● **What you should do**
As output, give the exact lines from the one containing "E5->R near target I47 and E51." through the end of the listing below, both included, without the pictures.

####

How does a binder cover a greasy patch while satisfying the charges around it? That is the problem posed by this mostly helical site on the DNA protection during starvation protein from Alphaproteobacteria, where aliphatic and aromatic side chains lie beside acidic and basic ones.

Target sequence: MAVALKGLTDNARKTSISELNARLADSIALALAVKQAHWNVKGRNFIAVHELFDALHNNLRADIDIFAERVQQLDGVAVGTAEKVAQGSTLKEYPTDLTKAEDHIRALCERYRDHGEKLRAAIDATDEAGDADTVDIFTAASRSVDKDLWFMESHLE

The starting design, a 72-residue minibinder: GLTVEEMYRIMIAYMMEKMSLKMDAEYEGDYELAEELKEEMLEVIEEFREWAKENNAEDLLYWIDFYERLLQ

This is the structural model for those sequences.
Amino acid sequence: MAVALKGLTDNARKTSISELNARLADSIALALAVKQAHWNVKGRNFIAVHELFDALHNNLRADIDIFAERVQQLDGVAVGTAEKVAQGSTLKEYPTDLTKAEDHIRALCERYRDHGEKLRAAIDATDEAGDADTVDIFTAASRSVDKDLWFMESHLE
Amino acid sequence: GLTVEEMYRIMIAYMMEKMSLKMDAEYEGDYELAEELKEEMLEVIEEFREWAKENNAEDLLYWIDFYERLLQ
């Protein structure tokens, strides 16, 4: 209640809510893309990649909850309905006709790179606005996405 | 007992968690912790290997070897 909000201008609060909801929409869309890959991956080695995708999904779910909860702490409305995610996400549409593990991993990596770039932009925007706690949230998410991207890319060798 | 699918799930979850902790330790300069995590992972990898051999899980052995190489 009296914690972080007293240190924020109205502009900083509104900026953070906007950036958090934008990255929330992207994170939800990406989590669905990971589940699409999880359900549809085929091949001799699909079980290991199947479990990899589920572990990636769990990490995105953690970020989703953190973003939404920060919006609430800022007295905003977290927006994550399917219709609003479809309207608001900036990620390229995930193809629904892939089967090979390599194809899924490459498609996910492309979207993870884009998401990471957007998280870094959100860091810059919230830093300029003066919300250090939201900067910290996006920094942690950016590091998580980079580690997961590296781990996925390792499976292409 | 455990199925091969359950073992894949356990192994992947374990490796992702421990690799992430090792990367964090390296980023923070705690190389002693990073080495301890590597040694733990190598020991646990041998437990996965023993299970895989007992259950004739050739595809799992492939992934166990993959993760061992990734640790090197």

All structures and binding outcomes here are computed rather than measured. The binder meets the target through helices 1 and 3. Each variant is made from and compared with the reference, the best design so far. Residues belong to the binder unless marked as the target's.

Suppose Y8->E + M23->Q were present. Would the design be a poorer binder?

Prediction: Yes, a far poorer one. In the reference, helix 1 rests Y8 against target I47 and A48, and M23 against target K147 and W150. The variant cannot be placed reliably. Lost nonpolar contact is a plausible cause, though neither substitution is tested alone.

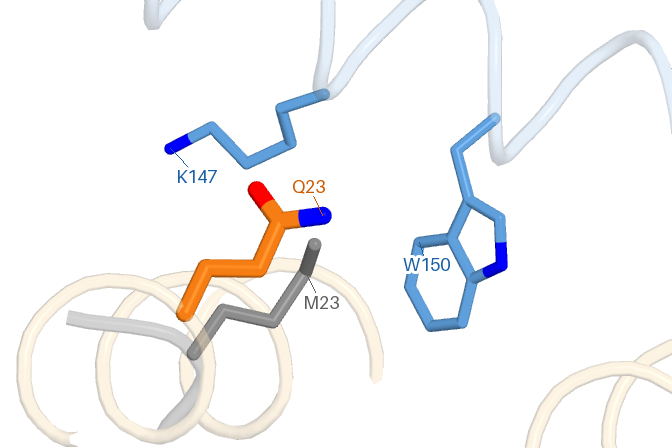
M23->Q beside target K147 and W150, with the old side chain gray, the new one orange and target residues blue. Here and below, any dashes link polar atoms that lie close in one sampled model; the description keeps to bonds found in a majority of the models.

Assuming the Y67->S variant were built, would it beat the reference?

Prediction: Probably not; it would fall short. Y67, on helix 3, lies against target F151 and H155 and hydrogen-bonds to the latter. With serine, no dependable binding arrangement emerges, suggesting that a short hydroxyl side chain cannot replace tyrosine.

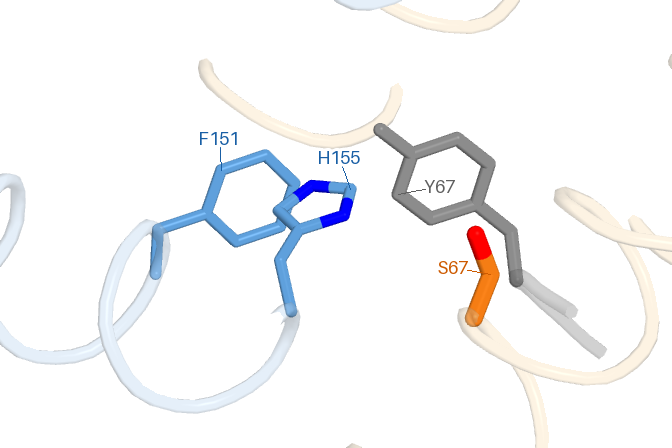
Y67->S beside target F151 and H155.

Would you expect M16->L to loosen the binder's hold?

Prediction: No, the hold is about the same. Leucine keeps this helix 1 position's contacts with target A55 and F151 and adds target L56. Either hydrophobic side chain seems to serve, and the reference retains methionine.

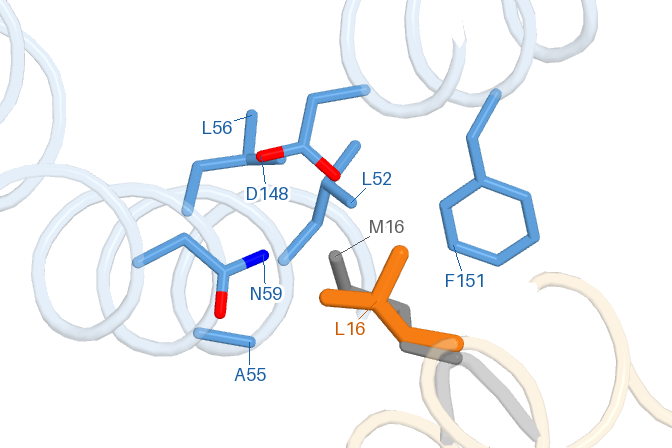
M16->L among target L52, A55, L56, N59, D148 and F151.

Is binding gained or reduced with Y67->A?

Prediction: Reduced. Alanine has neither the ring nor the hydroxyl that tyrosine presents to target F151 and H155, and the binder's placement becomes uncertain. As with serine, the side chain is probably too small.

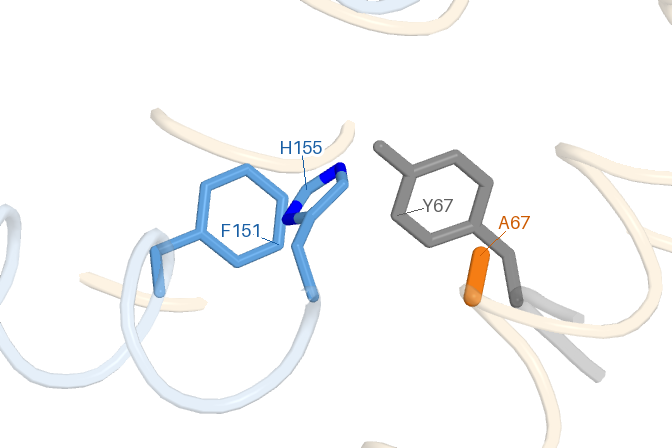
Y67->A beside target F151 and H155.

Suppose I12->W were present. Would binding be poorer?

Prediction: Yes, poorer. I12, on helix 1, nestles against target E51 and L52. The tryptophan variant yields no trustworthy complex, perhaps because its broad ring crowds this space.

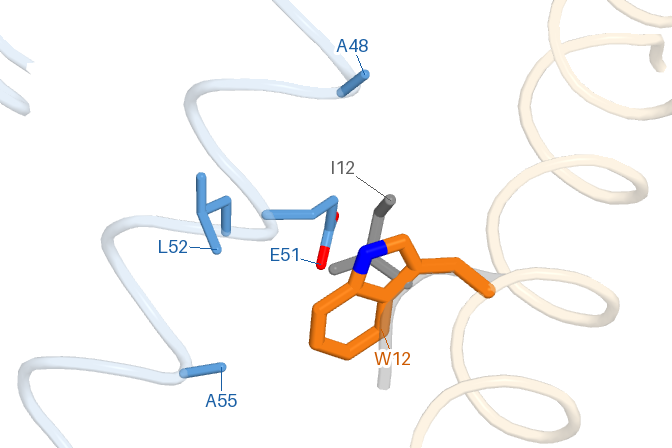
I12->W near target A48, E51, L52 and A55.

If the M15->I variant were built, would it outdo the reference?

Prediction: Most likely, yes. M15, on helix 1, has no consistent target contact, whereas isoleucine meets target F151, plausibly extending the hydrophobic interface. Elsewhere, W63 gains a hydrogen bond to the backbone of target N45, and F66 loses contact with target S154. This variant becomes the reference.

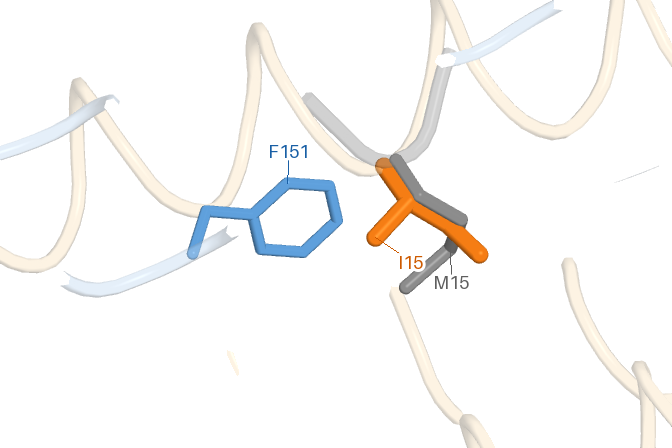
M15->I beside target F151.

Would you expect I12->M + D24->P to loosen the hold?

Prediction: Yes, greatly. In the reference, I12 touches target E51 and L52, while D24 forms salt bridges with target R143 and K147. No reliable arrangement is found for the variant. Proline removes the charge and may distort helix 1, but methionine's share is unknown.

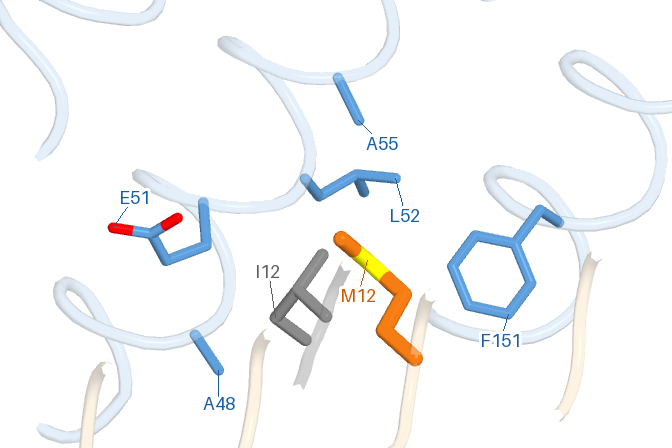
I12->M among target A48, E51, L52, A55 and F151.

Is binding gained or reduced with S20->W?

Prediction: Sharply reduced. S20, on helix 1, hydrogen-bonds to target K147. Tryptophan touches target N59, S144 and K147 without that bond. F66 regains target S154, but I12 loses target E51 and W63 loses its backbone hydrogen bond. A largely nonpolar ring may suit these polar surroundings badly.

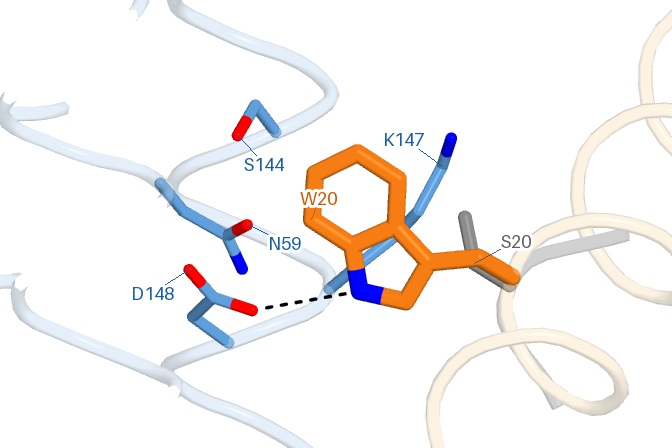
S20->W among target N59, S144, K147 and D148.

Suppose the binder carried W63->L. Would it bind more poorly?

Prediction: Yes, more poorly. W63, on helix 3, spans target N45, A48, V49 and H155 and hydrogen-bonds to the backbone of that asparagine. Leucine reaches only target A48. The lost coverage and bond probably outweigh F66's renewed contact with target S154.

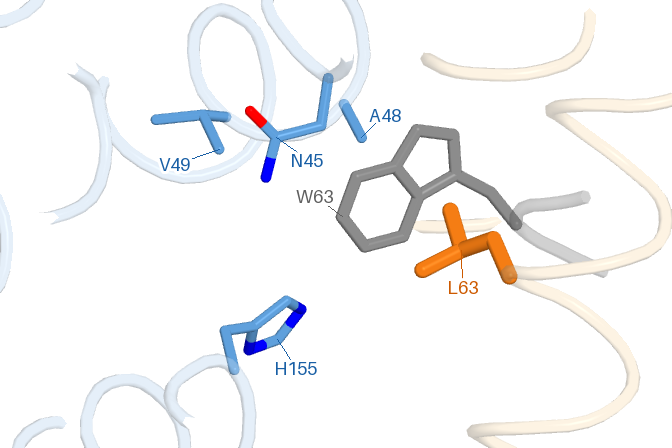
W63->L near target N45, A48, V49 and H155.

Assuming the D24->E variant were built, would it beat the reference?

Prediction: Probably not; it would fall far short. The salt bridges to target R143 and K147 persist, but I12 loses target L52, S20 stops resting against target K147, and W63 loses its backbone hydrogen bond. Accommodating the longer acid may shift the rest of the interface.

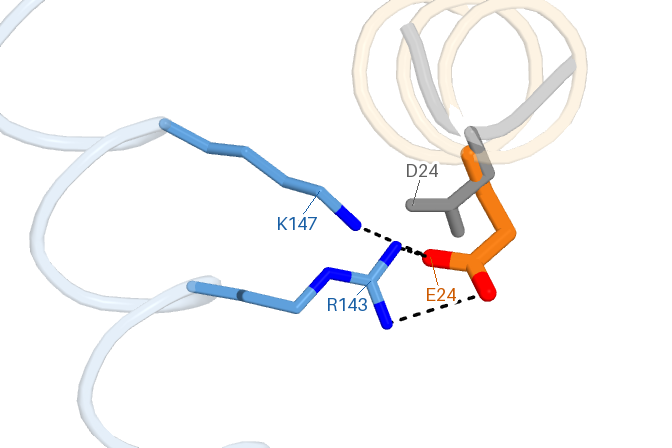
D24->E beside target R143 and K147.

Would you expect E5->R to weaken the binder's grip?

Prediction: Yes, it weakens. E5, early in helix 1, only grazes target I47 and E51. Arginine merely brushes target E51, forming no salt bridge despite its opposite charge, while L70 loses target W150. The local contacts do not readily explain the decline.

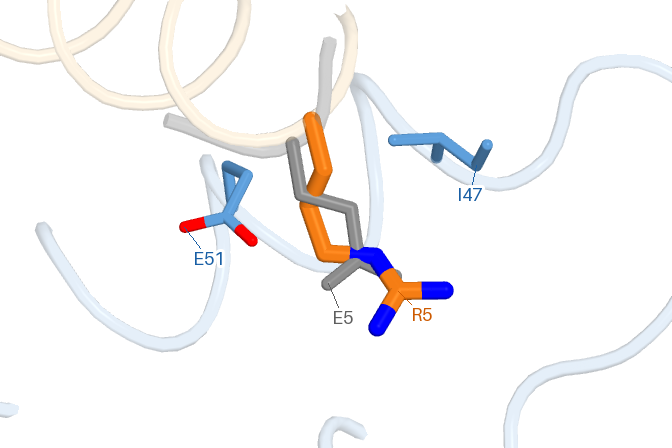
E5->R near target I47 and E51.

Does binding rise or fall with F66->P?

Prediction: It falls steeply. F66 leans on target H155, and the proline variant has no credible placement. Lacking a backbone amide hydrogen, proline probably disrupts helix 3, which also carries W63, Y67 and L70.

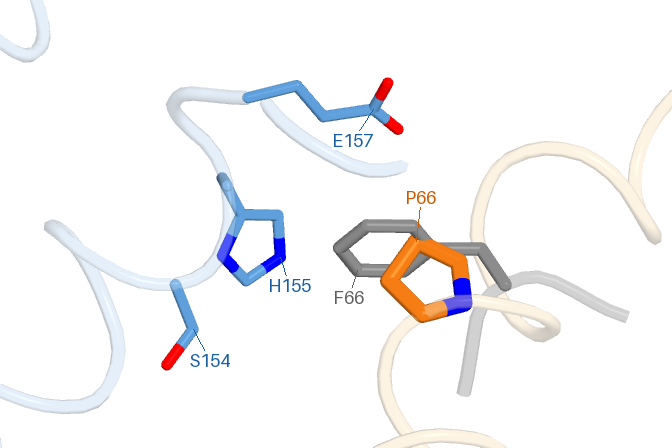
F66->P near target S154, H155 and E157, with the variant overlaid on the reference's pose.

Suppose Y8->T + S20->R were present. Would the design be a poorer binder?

####

● **Solution**
E5->R near target I47 and E51.

Does binding rise or fall with F66->P?

Prediction: It falls steeply. F66 leans on target H155, and the proline variant has no credible placement. Lacking a backbone amide hydrogen, proline probably disrupts helix 3, which also carries W63, Y67 and L70.

F66->P near target S154, H155 and E157, with the variant overlaid on the reference's pose.

Suppose Y8->T + S20->R were present. Would the design be a poorer binder?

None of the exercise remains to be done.